The spatial layout of this composition places the figure atop the background with no transition. This way of structuring the pictorial space, by closely linking the model to her environment, heralds some of the portrait work of Prudence Heward or Edwin Holgate. Suzor-Coté made a series of works featuring a young woman in an outdoor setting, including Pastourelle à Vallangoujard (Seine-et-Oise) (1899), collection of Musée des beaux-arts de Montréal, and Jeunesse et soleil (1913), collection of the National Gallery of Canada. Here, however, the near to square shape of the canvas imposes a different structure.

The landscape is rendered through bands of colour arranged at slight diagonals, lending a dynamic energy to the image. These layers are then set off by dabs of colour in different shapes and sizes that accentuate the stratification of the sections, where greens and turquoise alternate with browns and purplish oranges. The bluish tones of the woman’s shawl, moving from light to dark, are echoed in the horizon line and the sky. A band intersecting the middle of the landscape appears to be a body of water, gently mirroring the upper portion of the scene. This abstracted, suggested landscape serves as a counterpoint to the more sharply contoured figure, painted with parallel brush-strokes that become nearly invisible in her vibrant, luminous complexion.
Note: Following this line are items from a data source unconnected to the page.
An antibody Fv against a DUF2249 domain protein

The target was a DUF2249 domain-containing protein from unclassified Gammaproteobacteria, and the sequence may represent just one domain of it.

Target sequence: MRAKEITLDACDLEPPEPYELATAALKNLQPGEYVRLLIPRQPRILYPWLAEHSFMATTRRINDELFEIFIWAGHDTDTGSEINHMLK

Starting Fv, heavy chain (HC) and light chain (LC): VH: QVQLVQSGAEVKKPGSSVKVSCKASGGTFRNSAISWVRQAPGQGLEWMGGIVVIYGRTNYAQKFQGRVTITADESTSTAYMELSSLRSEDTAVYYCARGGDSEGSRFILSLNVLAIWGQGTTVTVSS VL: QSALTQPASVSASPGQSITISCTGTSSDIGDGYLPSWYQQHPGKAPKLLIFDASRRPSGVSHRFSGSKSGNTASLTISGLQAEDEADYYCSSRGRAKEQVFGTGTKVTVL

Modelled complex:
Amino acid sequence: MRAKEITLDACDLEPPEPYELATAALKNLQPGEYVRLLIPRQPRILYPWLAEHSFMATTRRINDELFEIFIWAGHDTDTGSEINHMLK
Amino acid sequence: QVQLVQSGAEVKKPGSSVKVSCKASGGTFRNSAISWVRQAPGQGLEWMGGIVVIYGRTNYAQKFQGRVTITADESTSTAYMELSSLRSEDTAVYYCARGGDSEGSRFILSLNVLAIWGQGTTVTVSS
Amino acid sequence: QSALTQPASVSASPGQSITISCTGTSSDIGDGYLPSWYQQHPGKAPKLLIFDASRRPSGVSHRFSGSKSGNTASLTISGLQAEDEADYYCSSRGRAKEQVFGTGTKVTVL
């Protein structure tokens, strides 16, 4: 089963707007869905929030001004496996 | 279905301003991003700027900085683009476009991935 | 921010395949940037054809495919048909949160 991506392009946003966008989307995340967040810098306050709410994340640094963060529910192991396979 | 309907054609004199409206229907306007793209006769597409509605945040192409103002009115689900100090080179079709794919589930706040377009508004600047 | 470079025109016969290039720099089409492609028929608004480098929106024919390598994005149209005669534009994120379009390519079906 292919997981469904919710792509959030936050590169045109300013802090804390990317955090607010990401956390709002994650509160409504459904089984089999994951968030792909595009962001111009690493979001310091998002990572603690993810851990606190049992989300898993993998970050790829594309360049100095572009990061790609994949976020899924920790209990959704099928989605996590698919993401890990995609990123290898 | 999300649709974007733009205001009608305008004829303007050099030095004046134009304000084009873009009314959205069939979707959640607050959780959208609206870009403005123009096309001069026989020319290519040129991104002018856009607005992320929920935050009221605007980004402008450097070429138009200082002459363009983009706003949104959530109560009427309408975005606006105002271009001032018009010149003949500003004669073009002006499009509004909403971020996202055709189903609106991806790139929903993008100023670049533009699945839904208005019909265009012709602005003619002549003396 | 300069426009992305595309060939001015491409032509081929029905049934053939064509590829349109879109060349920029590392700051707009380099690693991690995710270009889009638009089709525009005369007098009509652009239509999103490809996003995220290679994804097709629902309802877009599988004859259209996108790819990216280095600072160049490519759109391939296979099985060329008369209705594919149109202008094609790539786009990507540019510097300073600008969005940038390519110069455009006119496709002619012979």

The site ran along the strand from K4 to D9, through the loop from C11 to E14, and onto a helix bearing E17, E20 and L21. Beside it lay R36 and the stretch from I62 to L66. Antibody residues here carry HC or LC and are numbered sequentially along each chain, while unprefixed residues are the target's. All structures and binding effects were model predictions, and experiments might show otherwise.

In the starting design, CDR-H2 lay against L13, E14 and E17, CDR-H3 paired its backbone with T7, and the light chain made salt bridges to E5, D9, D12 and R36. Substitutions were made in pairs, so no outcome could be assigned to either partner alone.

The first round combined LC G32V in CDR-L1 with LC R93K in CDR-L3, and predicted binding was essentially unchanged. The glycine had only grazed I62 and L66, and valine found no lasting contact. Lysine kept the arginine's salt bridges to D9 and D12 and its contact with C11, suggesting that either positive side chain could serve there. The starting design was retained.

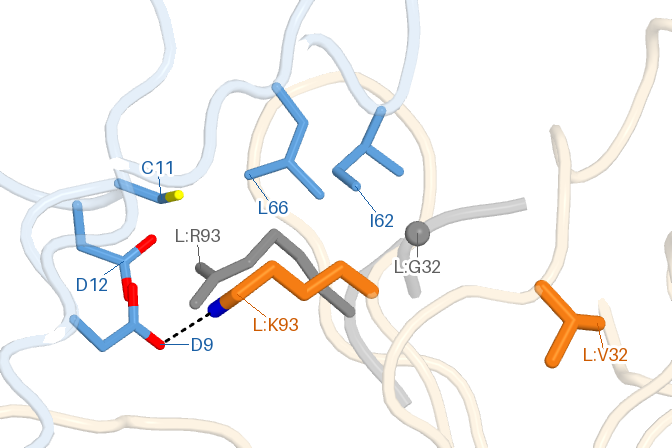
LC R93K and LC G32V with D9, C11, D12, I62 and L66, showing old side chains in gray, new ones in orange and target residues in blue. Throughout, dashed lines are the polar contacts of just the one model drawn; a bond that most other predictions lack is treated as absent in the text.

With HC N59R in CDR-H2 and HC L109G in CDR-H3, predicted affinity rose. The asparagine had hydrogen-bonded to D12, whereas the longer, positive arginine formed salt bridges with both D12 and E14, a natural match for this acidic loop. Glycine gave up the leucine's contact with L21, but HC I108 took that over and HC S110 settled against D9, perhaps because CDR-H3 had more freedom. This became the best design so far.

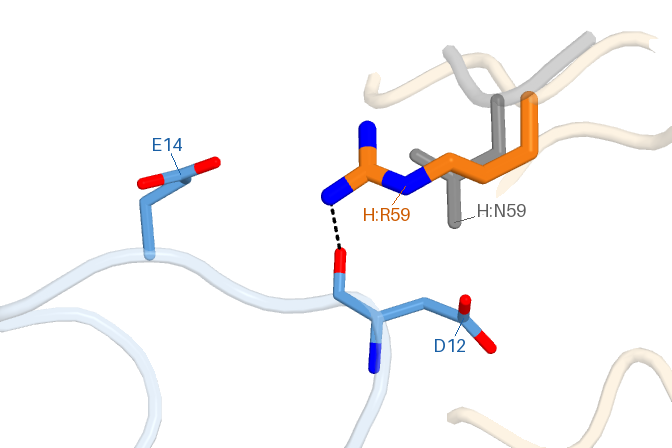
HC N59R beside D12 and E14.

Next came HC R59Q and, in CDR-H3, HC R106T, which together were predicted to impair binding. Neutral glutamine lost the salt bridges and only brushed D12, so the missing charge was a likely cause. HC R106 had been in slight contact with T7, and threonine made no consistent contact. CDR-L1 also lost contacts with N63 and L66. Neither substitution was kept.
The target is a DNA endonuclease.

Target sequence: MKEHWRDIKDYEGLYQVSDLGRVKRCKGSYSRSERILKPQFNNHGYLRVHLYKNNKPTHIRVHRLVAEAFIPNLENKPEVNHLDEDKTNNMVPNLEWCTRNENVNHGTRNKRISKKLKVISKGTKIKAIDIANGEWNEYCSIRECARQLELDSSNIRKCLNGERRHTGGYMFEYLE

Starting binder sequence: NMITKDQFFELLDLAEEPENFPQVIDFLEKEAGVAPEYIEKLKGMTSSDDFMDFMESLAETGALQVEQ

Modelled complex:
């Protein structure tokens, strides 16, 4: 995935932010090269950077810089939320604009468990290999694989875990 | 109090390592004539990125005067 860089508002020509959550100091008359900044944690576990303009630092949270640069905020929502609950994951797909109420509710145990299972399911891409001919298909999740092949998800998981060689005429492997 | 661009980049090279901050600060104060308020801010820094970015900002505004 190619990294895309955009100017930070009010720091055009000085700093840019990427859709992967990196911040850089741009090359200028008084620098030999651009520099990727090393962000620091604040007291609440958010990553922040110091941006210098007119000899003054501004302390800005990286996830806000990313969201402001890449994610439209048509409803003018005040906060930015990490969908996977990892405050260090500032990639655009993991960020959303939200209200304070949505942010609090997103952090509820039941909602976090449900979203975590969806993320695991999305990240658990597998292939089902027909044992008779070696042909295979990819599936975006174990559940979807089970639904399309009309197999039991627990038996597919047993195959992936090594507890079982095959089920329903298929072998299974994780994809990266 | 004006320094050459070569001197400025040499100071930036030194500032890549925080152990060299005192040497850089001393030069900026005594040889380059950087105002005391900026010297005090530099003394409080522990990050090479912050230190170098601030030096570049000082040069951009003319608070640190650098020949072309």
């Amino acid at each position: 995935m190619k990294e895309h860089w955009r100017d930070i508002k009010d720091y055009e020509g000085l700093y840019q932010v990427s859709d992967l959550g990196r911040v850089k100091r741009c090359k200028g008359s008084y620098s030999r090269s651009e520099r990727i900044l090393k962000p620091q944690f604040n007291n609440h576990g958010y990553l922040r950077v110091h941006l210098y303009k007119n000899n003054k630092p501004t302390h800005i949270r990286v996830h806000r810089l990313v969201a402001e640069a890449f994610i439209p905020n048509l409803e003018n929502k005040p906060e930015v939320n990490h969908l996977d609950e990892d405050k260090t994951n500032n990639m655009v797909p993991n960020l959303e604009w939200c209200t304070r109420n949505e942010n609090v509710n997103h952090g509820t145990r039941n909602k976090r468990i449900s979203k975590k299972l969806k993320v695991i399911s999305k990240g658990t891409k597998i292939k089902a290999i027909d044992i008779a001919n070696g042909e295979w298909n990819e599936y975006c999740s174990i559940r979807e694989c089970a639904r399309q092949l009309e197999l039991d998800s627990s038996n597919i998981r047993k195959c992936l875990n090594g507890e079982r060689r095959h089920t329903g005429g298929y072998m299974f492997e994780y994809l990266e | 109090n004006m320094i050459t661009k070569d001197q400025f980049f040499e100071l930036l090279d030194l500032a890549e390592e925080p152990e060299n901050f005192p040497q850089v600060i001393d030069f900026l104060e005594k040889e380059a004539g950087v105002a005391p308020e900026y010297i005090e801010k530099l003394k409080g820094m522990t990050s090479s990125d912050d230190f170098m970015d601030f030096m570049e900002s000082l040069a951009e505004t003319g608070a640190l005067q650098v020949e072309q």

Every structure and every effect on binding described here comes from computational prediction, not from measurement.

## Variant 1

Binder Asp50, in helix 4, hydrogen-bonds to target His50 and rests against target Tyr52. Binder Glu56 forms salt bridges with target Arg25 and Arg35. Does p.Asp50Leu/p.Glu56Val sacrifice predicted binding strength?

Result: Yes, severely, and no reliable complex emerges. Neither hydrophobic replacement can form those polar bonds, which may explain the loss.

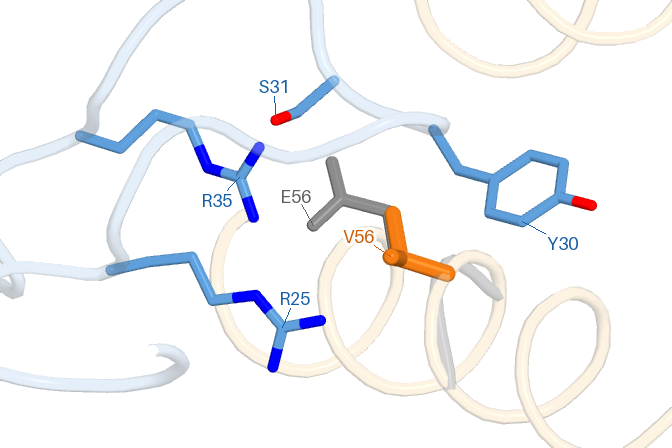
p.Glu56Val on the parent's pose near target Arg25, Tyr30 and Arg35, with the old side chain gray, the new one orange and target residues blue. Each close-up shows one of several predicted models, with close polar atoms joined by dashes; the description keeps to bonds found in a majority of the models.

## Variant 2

The artist’s vantage point from slightly above raises the horizon line and highlights the young woman’s charming expression and pleasing, well-defined features. Suzor-Coté’s painting cultivates the art of seduction. Not only does his fresh and innocent subject shyly engage the viewer, but his rich palette, lively brushwork and original composition add to the pleasure in contemplating this painting.

We thank Laurier Lacroix, author of Suzor-Coté: Light and Matter, for contributing the above essay, translated from the French.

Please note: thoughout its extensive exhibition history, this work has also been referred to as La fille du fermier / The Settler's Daughter / The Farmer's Daughter / The Pioneer's Daughter / The Tiller's Daughter.